L’année portait le matricule 97. 1997.
La place du Capitole était occupée par le « Forum des langues du monde », manifestation complètement dingue organisée annuellement par un personnage tout ce qu’il y a de plus extraordinaire, un dénommé Claude Sicre, animateur et agitateur social, occitaniste, universaliste, musicien du groupe de rock occitan les « Fabulous troubadours », poète et prophète d’une humanité régénérée par la fraternité et la discussion permanente. Sous de petites tentes, chaque pays présentait sa langue, son alphabet, ses dictionnaires, ses ouvrages littéraires et autres.
Quand j’avais reçu l’invitation de Claude Sicre, j’avais au départ haussé les épaules. Pourquoi faire 7.000kms pour participer à une manifestation d’oeucuménisme linguistique alors que ma langue, le créole, était méprisée, piétinée, par un pouvoir d’état qui lui interdisait, sauf à doses homéopathiques, l’école, l’université, les médias etc. Une fois sur place, je compris sa démarche : cet étalement de langues en place publique visait d’abord à renvoyer dos à dos deux intégrismes linguistiques : celui, scélérat, de l’Etat jacobin qui jusqu’à aujourd’hui s’emploie à minorer l’occitan alors que ce dernier ne représente plus aucun danger pour la langue de la République une et indivisible à savoir le français ; l’autre, pathétique, des militants de l’occitan, mes frères, qui voyant mourir à petit feu leur langue, se braquaient dans une défense quelque peu agressive de cette dernière.
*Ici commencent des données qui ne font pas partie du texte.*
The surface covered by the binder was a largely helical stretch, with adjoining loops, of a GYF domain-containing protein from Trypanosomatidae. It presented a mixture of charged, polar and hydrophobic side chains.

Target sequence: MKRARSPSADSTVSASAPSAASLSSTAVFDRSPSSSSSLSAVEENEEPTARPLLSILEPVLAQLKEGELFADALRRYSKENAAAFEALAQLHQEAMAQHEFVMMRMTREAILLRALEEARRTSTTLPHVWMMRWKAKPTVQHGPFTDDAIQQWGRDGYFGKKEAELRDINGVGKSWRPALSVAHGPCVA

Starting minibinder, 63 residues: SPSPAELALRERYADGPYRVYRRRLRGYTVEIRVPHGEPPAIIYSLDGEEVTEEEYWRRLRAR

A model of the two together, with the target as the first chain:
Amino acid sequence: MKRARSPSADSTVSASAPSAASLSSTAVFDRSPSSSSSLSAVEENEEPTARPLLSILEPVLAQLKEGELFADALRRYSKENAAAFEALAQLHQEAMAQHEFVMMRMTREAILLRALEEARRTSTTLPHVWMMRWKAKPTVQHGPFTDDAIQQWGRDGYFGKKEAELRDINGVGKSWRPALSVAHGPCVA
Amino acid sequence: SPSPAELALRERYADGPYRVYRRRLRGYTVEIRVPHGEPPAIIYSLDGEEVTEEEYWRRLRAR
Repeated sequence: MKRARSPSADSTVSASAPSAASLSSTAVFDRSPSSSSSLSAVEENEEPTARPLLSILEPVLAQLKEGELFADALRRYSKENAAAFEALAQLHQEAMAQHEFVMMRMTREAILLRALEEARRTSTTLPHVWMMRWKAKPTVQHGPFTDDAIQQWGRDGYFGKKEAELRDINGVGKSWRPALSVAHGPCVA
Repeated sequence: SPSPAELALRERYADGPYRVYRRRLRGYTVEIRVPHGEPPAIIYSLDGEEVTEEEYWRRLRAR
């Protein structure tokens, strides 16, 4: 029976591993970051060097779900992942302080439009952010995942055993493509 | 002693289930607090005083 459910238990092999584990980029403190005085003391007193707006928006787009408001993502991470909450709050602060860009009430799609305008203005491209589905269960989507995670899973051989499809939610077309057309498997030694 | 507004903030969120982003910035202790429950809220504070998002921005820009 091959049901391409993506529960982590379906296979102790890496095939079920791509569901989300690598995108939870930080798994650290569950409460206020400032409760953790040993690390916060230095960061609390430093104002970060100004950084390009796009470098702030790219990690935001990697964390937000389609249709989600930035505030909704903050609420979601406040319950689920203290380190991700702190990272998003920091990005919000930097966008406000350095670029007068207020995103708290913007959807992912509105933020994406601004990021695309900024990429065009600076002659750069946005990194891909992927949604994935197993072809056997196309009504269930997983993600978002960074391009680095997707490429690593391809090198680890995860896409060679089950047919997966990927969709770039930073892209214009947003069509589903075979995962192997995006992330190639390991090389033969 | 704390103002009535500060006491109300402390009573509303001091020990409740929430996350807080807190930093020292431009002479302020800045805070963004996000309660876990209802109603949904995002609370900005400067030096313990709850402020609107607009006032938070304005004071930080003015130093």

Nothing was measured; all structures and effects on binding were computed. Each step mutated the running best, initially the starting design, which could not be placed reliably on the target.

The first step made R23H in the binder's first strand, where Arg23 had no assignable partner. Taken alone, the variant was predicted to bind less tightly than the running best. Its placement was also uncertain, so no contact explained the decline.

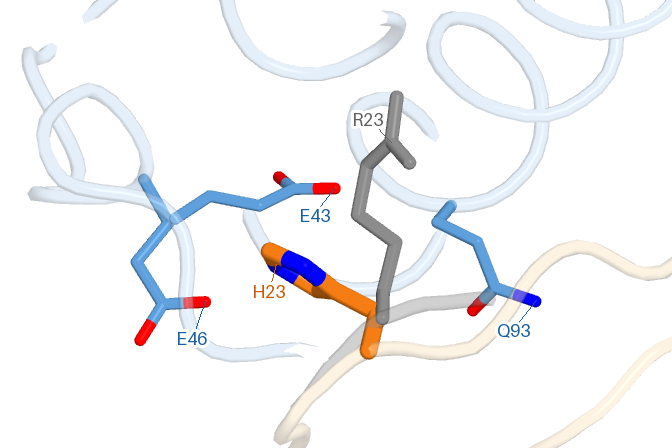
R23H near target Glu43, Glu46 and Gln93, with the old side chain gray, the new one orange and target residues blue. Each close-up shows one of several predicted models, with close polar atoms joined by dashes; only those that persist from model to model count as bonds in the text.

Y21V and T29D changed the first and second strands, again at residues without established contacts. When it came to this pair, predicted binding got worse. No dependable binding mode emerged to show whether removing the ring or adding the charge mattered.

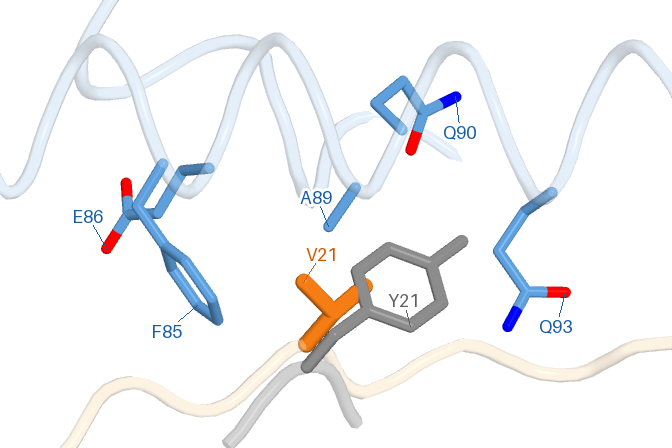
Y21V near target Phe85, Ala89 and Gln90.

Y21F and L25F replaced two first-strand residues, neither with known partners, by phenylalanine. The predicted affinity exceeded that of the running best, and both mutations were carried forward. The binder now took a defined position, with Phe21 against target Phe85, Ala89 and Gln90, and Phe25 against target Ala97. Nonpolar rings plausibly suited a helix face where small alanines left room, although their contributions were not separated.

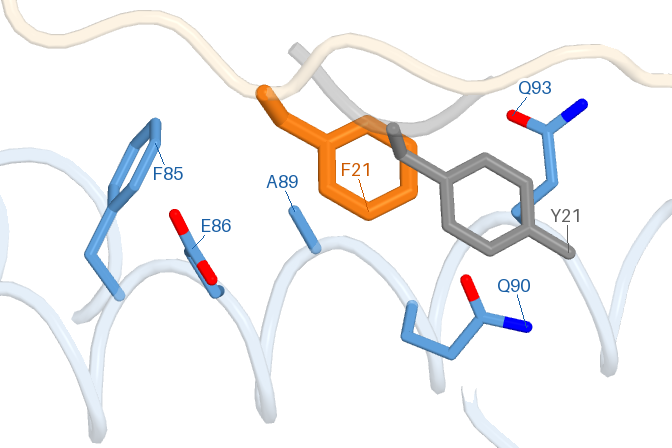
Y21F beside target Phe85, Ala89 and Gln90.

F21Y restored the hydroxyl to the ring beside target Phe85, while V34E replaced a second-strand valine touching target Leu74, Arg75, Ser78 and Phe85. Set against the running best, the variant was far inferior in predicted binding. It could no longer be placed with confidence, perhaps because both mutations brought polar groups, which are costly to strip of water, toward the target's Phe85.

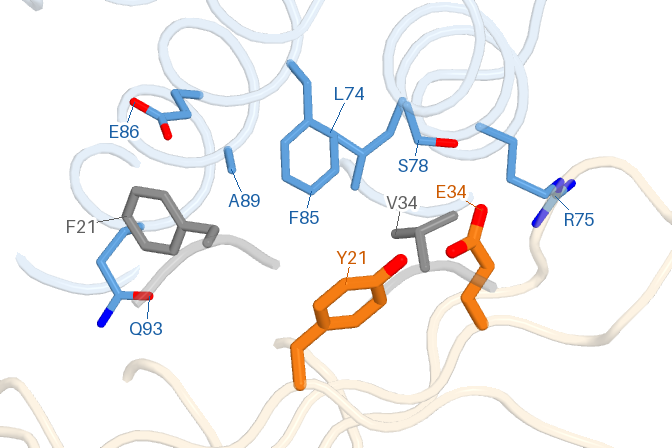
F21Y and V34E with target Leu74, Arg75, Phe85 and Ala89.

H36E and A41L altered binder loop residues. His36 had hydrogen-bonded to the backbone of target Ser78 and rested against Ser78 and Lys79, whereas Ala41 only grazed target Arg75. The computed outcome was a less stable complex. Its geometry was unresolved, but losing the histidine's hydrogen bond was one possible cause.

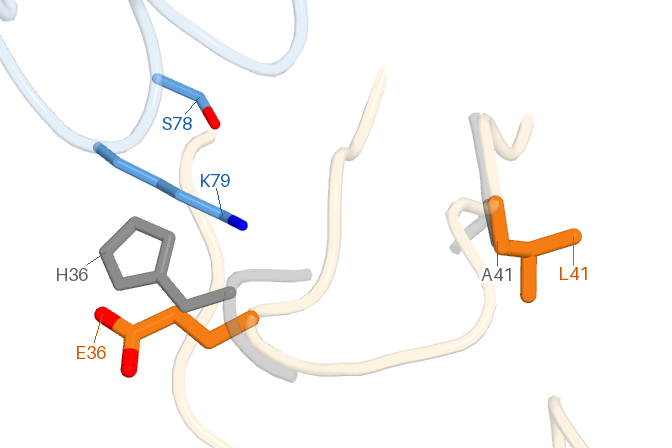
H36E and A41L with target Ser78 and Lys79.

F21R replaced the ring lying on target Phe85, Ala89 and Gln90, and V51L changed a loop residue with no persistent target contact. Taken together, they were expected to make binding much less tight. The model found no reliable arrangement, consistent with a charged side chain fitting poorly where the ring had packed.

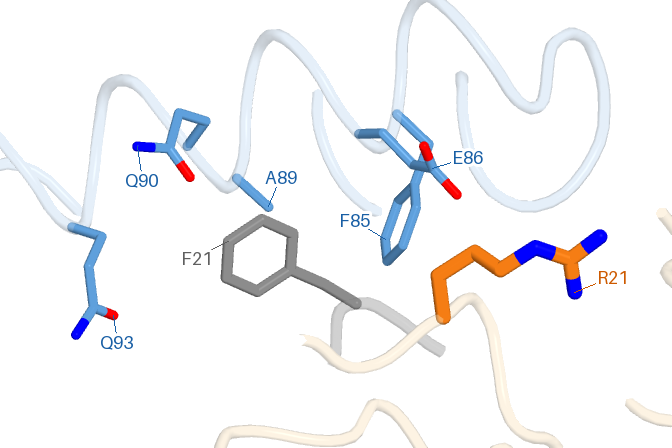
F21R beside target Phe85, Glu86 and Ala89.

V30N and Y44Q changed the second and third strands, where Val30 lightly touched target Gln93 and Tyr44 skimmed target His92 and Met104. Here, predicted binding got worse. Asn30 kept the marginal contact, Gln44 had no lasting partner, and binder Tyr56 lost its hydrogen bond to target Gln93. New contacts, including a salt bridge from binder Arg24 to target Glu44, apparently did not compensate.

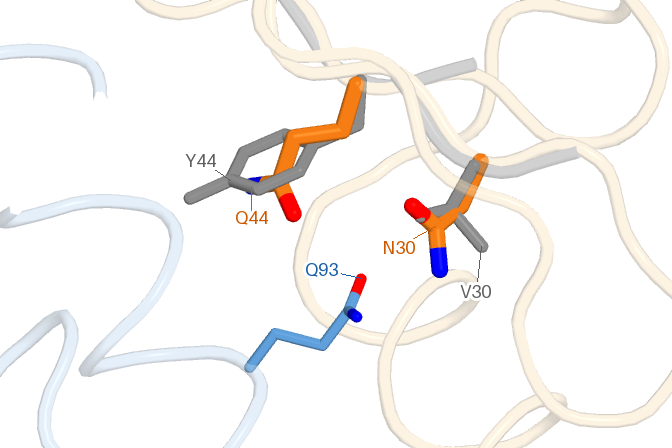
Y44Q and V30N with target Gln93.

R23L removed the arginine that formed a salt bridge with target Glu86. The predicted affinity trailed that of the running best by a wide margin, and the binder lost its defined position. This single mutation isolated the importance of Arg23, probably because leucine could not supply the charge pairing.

Derrière ses airs de baba-cool soixantuitard, Sicre était quelqu’un de subtil. De réaliste aussi.
Quelqu’un qui inventa les repas de quartier dans la rue. Les beaux jours arrivés, dans certaines quartiers de Toulouse, tous les voisins dressent des tables, le soir, en pleine rue, apportent de quoi manger et boire et fraternisent jusqu’à très tard.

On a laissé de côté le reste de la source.